==== Information shown ====

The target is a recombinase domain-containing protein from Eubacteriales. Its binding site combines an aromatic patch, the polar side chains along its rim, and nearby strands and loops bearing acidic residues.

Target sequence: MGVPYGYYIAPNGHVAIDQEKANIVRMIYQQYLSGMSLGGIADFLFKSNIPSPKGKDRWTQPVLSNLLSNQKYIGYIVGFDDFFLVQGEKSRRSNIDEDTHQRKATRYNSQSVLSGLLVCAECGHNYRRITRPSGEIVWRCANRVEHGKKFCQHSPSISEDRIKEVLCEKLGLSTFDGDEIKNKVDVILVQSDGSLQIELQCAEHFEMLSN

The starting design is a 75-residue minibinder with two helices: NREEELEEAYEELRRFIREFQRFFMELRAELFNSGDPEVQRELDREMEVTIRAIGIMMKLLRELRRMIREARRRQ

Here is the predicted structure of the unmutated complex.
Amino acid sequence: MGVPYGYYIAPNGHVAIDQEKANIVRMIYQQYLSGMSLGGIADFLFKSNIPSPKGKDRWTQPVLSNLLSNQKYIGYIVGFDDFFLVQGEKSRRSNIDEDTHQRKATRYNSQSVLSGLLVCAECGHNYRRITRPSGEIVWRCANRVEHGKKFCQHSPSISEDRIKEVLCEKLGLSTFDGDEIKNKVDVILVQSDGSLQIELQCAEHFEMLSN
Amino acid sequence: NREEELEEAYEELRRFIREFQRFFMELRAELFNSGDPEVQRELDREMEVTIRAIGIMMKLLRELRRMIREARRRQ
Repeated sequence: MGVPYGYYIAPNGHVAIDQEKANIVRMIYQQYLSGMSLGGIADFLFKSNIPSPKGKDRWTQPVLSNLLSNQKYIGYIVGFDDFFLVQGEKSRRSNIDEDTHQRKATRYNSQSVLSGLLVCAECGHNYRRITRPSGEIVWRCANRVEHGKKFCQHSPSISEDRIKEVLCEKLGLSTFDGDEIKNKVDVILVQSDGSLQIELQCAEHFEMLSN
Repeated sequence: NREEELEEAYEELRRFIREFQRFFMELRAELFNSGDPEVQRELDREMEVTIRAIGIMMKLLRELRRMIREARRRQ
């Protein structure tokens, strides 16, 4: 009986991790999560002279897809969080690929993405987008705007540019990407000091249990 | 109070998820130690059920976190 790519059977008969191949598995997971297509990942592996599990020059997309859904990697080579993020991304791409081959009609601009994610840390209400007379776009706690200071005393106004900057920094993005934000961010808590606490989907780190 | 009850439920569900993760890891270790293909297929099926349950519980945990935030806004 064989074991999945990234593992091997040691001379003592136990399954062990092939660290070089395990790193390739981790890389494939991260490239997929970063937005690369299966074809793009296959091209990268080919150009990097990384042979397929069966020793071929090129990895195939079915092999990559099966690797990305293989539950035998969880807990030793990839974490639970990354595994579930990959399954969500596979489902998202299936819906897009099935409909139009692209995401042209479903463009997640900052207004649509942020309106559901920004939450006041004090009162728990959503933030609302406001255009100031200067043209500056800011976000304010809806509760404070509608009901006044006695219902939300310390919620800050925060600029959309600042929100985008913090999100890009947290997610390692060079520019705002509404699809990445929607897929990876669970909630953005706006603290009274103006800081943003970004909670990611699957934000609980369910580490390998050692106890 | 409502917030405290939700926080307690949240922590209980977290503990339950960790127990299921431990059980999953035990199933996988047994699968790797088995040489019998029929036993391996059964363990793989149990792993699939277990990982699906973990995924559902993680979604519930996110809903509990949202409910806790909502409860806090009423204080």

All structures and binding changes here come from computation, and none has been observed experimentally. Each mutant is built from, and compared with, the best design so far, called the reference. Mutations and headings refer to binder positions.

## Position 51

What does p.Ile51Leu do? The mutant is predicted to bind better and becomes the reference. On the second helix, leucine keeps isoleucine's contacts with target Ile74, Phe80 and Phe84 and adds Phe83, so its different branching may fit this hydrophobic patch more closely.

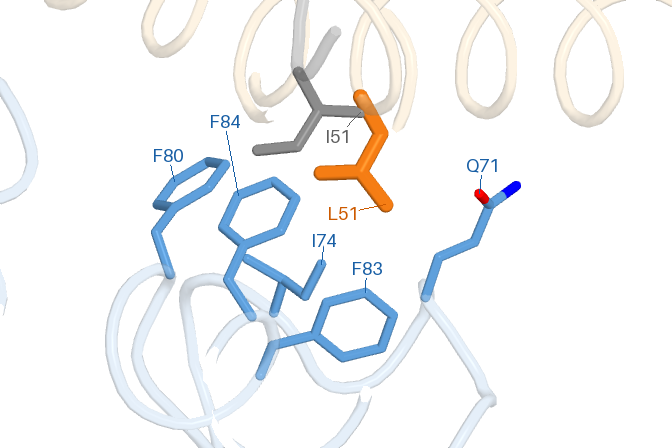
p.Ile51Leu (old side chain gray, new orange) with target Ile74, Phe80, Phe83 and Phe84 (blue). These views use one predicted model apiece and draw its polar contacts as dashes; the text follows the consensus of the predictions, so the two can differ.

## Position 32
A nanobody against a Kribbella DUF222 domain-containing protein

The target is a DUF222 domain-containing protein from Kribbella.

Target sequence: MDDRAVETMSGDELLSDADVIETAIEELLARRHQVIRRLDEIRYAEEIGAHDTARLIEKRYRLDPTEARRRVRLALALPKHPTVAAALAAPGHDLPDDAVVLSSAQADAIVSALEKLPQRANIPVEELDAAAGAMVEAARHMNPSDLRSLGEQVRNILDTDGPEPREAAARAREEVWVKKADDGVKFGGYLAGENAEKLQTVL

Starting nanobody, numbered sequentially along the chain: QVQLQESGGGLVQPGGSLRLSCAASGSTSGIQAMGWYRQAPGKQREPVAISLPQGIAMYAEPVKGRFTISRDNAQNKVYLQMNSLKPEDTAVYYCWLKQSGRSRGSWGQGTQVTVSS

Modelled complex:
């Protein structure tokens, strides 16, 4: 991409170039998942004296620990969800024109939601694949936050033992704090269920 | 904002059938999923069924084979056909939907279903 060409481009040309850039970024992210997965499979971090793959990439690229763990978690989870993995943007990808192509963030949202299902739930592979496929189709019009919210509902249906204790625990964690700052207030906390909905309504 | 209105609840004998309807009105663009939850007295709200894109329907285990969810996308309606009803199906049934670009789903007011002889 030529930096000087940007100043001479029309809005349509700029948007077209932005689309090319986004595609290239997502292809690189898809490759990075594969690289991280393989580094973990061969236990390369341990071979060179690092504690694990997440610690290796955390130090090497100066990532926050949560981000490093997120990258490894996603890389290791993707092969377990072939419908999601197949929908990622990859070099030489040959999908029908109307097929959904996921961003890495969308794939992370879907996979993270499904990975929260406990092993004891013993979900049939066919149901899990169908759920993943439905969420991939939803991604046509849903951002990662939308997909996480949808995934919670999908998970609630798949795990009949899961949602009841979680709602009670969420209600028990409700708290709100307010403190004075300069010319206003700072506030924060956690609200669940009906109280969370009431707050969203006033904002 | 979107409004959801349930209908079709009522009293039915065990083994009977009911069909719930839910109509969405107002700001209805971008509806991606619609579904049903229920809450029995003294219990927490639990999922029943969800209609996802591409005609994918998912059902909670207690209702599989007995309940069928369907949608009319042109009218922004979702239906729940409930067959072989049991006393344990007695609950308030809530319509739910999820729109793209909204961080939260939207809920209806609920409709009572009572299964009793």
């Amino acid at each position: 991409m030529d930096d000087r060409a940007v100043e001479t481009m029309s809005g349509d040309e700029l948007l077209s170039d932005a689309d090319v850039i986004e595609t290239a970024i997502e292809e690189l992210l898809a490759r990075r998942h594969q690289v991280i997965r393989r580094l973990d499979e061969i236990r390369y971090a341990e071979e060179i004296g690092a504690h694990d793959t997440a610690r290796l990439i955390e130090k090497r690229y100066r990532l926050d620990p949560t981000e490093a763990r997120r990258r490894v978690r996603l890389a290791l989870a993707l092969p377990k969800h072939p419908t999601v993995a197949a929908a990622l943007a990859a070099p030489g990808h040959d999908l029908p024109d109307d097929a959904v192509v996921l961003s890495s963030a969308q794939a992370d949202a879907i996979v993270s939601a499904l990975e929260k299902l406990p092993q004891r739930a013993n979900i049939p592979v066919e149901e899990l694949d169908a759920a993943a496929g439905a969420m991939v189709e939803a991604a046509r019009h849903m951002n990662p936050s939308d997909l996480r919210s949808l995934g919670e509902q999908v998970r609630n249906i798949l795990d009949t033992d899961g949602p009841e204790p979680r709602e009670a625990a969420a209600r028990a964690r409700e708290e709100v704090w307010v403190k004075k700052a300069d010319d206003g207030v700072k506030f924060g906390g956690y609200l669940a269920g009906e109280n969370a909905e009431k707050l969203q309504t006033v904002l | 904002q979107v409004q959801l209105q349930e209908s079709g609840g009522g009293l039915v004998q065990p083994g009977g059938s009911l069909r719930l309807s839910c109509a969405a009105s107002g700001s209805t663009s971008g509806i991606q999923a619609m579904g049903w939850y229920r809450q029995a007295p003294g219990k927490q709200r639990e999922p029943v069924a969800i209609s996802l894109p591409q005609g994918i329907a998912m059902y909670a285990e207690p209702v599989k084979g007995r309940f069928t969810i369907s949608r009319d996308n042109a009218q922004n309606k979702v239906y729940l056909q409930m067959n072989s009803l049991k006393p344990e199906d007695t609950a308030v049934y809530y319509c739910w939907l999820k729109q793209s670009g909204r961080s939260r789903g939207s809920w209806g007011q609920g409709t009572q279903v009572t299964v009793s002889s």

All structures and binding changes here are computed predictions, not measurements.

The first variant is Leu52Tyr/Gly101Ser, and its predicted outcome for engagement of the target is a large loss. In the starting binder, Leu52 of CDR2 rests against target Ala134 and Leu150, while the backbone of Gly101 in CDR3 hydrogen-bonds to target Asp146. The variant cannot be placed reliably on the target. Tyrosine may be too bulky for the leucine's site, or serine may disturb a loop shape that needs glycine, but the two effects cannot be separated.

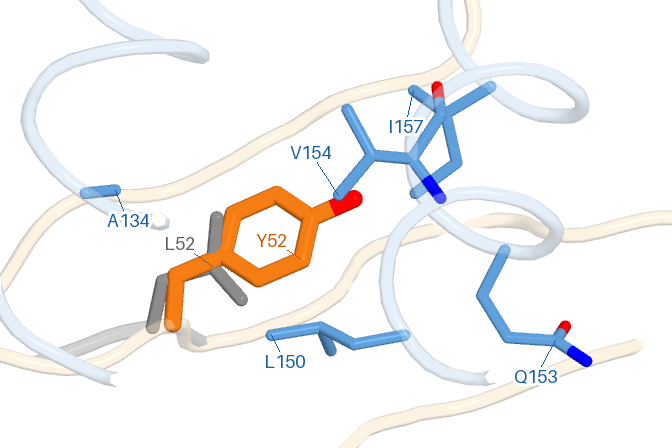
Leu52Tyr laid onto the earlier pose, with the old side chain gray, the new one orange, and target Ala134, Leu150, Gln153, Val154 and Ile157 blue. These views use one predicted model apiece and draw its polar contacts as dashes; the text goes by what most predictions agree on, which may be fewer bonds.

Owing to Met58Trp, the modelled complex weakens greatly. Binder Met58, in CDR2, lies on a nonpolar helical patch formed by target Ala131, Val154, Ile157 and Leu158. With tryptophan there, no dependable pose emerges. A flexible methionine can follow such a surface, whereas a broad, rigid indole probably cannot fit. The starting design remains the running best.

====

What is needed is an exact copy of the lines from the one containing "Leu52Tyr laid onto" through the last line of the records, and nothing else.

**Task solution**
Leu52Tyr laid onto the earlier pose, with the old side chain gray, the new one orange, and target Ala134, Leu150, Gln153, Val154 and Ile157 blue. These views use one predicted model apiece and draw its polar contacts as dashes; the text goes by what most predictions agree on, which may be fewer bonds.

Owing to Met58Trp, the modelled complex weakens greatly. Binder Met58, in CDR2, lies on a nonpolar helical patch formed by target Ala131, Val154, Ile157 and Leu158. With tryptophan there, no dependable pose emerges. A flexible methionine can follow such a surface, whereas a broad, rigid indole probably cannot fit. The starting design remains the running best.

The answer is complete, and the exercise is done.